▶ [Task]:
Print every entry exactly as written and exclude all images.

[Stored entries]
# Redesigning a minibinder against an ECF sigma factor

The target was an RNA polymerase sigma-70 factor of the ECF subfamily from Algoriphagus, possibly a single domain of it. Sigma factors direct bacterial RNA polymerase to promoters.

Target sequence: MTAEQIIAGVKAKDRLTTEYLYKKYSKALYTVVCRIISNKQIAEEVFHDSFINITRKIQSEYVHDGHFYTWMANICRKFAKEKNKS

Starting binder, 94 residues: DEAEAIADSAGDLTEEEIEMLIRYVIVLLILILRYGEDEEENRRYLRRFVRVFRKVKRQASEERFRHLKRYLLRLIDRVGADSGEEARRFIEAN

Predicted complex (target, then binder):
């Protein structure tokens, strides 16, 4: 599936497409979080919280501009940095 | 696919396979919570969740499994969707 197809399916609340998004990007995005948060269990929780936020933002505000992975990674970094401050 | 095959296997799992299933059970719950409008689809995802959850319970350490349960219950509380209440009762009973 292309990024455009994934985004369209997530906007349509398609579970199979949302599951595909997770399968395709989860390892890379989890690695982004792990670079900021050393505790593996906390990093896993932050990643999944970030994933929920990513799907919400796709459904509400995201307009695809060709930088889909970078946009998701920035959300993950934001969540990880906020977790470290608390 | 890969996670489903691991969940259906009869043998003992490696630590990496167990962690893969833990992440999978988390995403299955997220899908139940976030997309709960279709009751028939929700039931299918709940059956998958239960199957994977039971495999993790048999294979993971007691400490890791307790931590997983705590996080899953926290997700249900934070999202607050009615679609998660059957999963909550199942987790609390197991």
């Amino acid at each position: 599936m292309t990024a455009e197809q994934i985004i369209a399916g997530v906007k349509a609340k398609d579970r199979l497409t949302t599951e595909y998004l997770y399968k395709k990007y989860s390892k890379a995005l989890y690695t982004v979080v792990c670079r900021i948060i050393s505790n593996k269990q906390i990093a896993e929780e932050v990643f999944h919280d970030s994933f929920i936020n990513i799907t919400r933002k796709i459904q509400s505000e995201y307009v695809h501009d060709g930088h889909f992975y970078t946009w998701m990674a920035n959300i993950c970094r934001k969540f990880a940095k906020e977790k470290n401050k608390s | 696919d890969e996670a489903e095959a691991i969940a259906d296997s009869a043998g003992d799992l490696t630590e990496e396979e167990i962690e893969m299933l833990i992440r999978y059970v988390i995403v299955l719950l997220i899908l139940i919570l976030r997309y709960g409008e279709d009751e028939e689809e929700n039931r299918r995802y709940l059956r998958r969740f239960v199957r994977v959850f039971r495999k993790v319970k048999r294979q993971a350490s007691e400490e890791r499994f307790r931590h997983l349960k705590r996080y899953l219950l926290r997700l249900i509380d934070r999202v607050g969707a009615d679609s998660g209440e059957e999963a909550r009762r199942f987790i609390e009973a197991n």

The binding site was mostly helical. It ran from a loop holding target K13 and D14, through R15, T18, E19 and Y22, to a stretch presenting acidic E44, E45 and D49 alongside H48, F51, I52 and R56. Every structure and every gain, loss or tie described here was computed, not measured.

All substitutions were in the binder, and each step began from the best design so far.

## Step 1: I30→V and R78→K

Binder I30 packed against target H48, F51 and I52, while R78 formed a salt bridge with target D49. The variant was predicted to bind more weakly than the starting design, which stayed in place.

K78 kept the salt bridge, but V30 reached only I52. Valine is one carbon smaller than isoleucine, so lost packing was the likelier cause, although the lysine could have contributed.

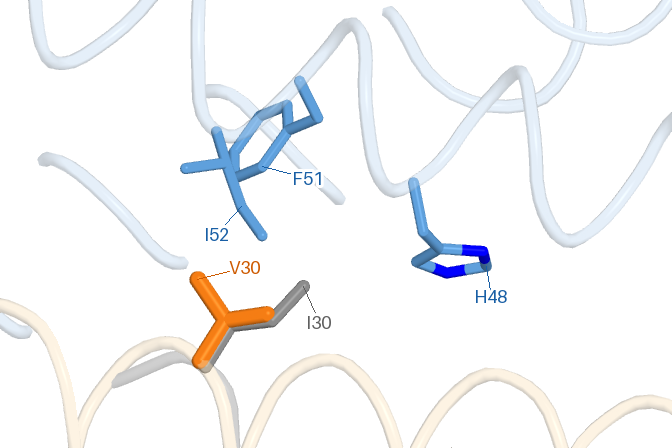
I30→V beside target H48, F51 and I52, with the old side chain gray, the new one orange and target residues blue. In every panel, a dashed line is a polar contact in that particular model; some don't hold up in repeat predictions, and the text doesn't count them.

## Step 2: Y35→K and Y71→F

▶ [Solution to this problem]:
# Redesigning a minibinder against an ECF sigma factor

The target was an RNA polymerase sigma-70 factor of the ECF subfamily from Algoriphagus, possibly a single domain of it. Sigma factors direct bacterial RNA polymerase to promoters.

Target sequence: MTAEQIIAGVKAKDRLTTEYLYKKYSKALYTVVCRIISNKQIAEEVFHDSFINITRKIQSEYVHDGHFYTWMANICRKFAKEKNKS

Starting binder, 94 residues: DEAEAIADSAGDLTEEEIEMLIRYVIVLLILILRYGEDEEENRRYLRRFVRVFRKVKRQASEERFRHLKRYLLRLIDRVGADSGEEARRFIEAN

Predicted complex (target, then binder):
């Protein structure tokens, strides 16, 4: 599936497409979080919280501009940095 | 696919396979919570969740499994969707 197809399916609340998004990007995005948060269990929780936020933002505000992975990674970094401050 | 095959296997799992299933059970719950409008689809995802959850319970350490349960219950509380209440009762009973 292309990024455009994934985004369209997530906007349509398609579970199979949302599951595909997770399968395709989860390892890379989890690695982004792990670079900021050393505790593996906390990093896993932050990643999944970030994933929920990513799907919400796709459904509400995201307009695809060709930088889909970078946009998701920035959300993950934001969540990880906020977790470290608390 | 890969996670489903691991969940259906009869043998003992490696630590990496167990962690893969833990992440999978988390995403299955997220899908139940976030997309709960279709009751028939929700039931299918709940059956998958239960199957994977039971495999993790048999294979993971007691400490890791307790931590997983705590996080899953926290997700249900934070999202607050009615679609998660059957999963909550199942987790609390197991």
């Amino acid at each position: 599936m292309t990024a455009e197809q994934i985004i369209a399916g997530v906007k349509a609340k398609d579970r199979l497409t949302t599951e595909y998004l997770y399968k395709k990007y989860s390892k890379a995005l989890y690695t982004v979080v792990c670079r900021i948060i050393s505790n593996k269990q906390i990093a896993e929780e932050v990643f999944h919280d970030s994933f929920i936020n990513i799907t919400r933002k796709i459904q509400s505000e995201y307009v695809h501009d060709g930088h889909f992975y970078t946009w998701m990674a920035n959300i993950c970094r934001k969540f990880a940095k906020e977790k470290n401050k608390s | 696919d890969e996670a489903e095959a691991i969940a259906d296997s009869a043998g003992d799992l490696t630590e990496e396979e167990i962690e893969m299933l833990i992440r999978y059970v988390i995403v299955l719950l997220i899908l139940i919570l976030r997309y709960g409008e279709d009751e028939e689809e929700n039931r299918r995802y709940l059956r998958r969740f239960v199957r994977v959850f039971r495999k993790v319970k048999r294979q993971a350490s007691e400490e890791r499994f307790r931590h997983l349960k705590r996080y899953l219950l926290r997700l249900i509380d934070r999202v607050g969707a009615d679609s998660g209440e059957e999963a909550r009762r199942f987790i609390e009973a197991n």

The binding site was mostly helical. It ran from a loop holding target K13 and D14, through R15, T18, E19 and Y22, to a stretch presenting acidic E44, E45 and D49 alongside H48, F51, I52 and R56. Every structure and every gain, loss or tie described here was computed, not measured.

All substitutions were in the binder, and each step began from the best design so far.

## Step 1: I30→V and R78→K

Binder I30 packed against target H48, F51 and I52, while R78 formed a salt bridge with target D49. The variant was predicted to bind more weakly than the starting design, which stayed in place.

K78 kept the salt bridge, but V30 reached only I52. Valine is one carbon smaller than isoleucine, so lost packing was the likelier cause, although the lysine could have contributed.

I30→V beside target H48, F51 and I52, with the old side chain gray, the new one orange and target residues blue. In every panel, a dashed line is a polar contact in that particular model; some don't hold up in repeat predictions, and the text doesn't count them.

## Step 2: Y35→K and Y71→F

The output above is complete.